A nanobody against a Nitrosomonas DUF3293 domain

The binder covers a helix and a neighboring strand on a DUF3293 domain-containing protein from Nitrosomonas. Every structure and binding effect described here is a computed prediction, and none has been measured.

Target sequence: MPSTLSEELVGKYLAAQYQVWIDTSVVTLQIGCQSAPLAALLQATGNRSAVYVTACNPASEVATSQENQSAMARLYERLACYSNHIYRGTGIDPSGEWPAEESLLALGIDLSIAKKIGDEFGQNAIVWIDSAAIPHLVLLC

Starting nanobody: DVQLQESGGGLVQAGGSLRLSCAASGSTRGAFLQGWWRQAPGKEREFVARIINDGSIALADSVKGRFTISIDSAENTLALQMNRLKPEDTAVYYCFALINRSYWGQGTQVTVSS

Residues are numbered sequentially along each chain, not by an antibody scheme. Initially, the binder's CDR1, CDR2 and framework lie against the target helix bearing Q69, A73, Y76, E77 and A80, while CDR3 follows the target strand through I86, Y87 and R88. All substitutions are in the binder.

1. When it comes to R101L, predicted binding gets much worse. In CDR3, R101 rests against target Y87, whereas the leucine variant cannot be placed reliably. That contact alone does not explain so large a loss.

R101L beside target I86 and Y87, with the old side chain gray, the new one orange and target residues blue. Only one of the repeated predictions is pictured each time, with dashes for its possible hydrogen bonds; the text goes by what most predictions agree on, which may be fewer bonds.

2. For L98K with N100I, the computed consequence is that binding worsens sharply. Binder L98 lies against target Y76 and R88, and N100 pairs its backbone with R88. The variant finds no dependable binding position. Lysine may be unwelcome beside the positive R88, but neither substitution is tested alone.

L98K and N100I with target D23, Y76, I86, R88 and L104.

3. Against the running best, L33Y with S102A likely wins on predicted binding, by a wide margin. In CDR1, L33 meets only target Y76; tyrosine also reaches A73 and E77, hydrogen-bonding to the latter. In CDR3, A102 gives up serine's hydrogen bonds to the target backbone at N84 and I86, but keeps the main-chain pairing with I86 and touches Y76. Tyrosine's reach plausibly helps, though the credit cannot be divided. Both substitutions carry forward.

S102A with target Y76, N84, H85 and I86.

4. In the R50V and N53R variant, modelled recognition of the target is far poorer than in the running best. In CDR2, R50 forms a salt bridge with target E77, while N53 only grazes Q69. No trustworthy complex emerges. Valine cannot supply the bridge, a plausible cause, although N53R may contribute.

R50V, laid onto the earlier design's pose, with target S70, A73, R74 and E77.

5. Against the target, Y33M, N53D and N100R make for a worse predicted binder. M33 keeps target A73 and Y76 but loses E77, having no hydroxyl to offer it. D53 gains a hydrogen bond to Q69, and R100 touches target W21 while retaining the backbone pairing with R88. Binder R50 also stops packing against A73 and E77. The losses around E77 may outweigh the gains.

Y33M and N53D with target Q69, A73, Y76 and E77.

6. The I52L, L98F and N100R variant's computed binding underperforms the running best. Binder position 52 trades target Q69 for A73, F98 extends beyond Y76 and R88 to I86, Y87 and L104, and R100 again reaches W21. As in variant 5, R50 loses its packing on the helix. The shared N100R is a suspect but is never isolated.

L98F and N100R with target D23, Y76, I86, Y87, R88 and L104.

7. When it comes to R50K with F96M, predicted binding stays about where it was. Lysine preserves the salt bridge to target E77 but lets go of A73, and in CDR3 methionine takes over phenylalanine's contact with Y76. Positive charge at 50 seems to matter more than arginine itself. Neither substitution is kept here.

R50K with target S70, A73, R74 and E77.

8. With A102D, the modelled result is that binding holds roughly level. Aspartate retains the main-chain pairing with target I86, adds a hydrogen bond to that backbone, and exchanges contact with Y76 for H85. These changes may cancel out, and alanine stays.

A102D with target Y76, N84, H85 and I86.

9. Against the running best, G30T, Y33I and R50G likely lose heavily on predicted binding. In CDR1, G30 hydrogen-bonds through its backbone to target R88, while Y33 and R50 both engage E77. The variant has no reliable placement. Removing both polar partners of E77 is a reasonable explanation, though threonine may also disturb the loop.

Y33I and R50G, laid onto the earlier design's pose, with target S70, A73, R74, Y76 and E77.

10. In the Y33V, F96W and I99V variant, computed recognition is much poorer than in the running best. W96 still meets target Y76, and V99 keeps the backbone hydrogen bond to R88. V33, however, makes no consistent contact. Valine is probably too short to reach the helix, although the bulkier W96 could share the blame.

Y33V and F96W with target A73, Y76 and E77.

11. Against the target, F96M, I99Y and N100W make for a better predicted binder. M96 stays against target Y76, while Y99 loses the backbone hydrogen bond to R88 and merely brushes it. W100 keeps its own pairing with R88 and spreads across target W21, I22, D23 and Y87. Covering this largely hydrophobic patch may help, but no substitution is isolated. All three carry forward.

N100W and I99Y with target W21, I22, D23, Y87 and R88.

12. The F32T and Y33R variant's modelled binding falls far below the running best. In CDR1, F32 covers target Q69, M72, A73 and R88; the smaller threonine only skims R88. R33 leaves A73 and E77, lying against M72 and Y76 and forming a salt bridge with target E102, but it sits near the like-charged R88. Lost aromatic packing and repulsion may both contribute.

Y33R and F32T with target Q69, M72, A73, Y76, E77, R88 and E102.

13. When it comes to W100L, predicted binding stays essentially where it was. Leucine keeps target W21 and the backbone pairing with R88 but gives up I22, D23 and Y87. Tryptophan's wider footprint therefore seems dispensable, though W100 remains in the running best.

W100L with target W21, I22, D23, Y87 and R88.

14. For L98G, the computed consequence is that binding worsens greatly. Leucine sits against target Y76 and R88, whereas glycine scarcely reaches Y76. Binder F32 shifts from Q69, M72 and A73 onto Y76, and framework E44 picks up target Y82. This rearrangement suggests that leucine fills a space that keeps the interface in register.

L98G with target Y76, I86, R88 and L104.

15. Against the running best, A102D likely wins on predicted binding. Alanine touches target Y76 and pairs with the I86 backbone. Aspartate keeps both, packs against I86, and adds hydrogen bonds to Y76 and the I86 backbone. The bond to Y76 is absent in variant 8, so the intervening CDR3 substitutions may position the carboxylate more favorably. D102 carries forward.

Problem requirements: Give back exactly the lines above starting at the line where "11. Against the" appears and ending at the line where "W100L with target W21, I22, D23, Y87 and R88." appears, both included, with no other lines.

Answer to the problem:
11. Against the target, F96M, I99Y and N100W make for a better predicted binder. M96 stays against target Y76, while Y99 loses the backbone hydrogen bond to R88 and merely brushes it. W100 keeps its own pairing with R88 and spreads across target W21, I22, D23 and Y87. Covering this largely hydrophobic patch may help, but no substitution is isolated. All three carry forward.

N100W and I99Y with target W21, I22, D23, Y87 and R88.

12. The F32T and Y33R variant's modelled binding falls far below the running best. In CDR1, F32 covers target Q69, M72, A73 and R88; the smaller threonine only skims R88. R33 leaves A73 and E77, lying against M72 and Y76 and forming a salt bridge with target E102, but it sits near the like-charged R88. Lost aromatic packing and repulsion may both contribute.

Y33R and F32T with target Q69, M72, A73, Y76, E77, R88 and E102.

13. When it comes to W100L, predicted binding stays essentially where it was. Leucine keeps target W21 and the backbone pairing with R88 but gives up I22, D23 and Y87. Tryptophan's wider footprint therefore seems dispensable, though W100 remains in the running best.

W100L with target W21, I22, D23, Y87 and R88.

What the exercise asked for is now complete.